I’ve long thought the only real positive out of an Obama presidency would be to bring some racial reconciliation to the country. But the flip side of that is the risk that the campaign represents.
While the reader points out the real potential for a discussion of race to mask and justify racist tendencies in America’s white population. There is also the risk that fair and honest criticism of Obama will be interpreted as racist by the Black community, further widening the tension.

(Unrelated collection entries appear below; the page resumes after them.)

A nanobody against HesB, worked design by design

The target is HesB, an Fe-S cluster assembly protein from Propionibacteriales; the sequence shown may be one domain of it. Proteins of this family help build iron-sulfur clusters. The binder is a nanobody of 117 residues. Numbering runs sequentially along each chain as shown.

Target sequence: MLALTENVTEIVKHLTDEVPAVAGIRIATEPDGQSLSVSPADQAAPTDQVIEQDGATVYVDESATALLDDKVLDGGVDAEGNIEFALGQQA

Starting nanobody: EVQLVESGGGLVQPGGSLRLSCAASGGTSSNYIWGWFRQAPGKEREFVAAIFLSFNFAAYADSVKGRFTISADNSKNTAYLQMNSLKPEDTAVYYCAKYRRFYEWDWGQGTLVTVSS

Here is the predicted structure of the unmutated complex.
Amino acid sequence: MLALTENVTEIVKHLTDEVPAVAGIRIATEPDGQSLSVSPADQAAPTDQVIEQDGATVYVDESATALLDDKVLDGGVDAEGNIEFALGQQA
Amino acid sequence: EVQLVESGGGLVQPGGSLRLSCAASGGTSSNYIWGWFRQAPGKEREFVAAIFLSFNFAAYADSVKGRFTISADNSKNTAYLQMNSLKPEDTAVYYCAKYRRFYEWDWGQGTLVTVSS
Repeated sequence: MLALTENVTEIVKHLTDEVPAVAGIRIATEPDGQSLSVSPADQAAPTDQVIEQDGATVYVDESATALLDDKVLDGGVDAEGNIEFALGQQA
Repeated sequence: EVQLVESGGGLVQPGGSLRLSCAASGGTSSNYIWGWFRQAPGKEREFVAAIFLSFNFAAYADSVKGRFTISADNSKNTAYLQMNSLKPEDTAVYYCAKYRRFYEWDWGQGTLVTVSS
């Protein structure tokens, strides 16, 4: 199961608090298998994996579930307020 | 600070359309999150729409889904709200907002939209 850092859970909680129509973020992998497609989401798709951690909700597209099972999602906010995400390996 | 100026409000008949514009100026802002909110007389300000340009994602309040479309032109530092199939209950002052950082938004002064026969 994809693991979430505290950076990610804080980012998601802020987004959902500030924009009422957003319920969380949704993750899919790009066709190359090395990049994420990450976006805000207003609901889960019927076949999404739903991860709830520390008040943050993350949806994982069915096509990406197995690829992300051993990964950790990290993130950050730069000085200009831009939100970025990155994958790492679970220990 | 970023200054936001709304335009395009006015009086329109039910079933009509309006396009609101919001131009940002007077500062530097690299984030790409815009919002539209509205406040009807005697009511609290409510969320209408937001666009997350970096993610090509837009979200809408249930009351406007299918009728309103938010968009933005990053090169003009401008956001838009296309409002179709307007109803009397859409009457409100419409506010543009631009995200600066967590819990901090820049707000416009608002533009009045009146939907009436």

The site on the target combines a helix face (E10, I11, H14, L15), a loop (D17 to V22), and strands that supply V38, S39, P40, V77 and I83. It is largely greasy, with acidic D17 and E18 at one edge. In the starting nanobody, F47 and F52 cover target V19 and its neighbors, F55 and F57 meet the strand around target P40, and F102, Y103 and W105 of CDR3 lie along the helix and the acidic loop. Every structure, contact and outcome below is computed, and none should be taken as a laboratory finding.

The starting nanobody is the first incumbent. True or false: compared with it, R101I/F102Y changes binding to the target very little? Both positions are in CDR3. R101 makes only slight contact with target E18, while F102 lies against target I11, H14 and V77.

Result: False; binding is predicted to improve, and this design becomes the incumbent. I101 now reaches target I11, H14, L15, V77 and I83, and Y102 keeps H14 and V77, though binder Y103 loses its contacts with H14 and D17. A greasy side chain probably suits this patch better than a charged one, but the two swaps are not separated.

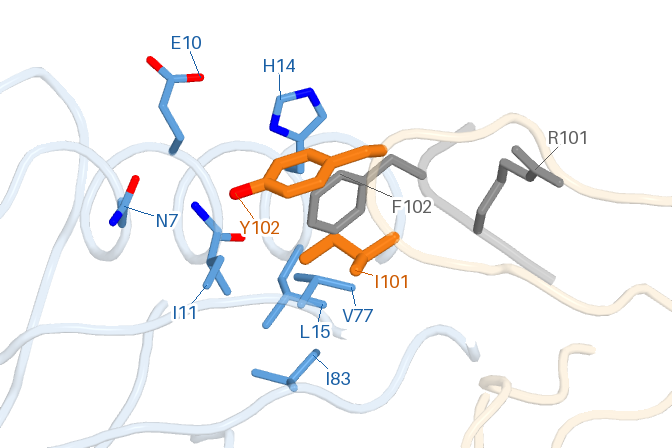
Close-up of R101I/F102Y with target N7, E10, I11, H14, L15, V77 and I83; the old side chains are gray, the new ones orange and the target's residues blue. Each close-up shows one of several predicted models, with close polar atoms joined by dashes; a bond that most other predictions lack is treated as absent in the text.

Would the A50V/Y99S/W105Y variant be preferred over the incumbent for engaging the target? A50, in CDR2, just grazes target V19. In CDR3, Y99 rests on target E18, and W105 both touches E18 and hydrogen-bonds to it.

Language and meaning are very slippery things. And trying to change them from the top down is a risky business. For all the hope Obama professes to stand for, one can’t help feeling the peril of pushing this country into uncharted territory. The hope is that once there, we’ll want to keeping moving forward instead of reversing sail.
The fog comes
on little cat feet.
It sits looking
over harbor and city
on silent haunches
and then moves on.
-Carl Sandburg
Richard Gorlewski
May 13th, 2008 at 4:13 pm
Ok Chicago Blog, checkout a great posting regarding this issue at http://baxtersbrother2.blogivists.com/2008/05/13/will-whites-vote-for-obama-and-why-do-we-need-to-still-ask-this-question/
Even though I disagree with Barack, He definitely brought up the issue.
BATMAN
May 14th, 2008 at 7:40 pm
I found myself sympathetic to this argument too (”I’ve long thought the only real positive out of an Obama presidency would be to bring some racial reconciliation to the country”). But that was before I really realized how much of a lefty Obama is. And it was before I realized that — esp because the media is SOOO in the tank for Obama — the opposition we sane people will need to bring to prevent bad Obama ideas from being implemented will lead to 4-8 years of us being called racists, exacerbating the worst problem about standing up for conservative/libertarian ideas in America. Better to defeat Obama in November, endure a big stink for a couple months, and then move on to the depressing task of dealing with a McCain presidency which, believe you me, I’m not looking forward to either.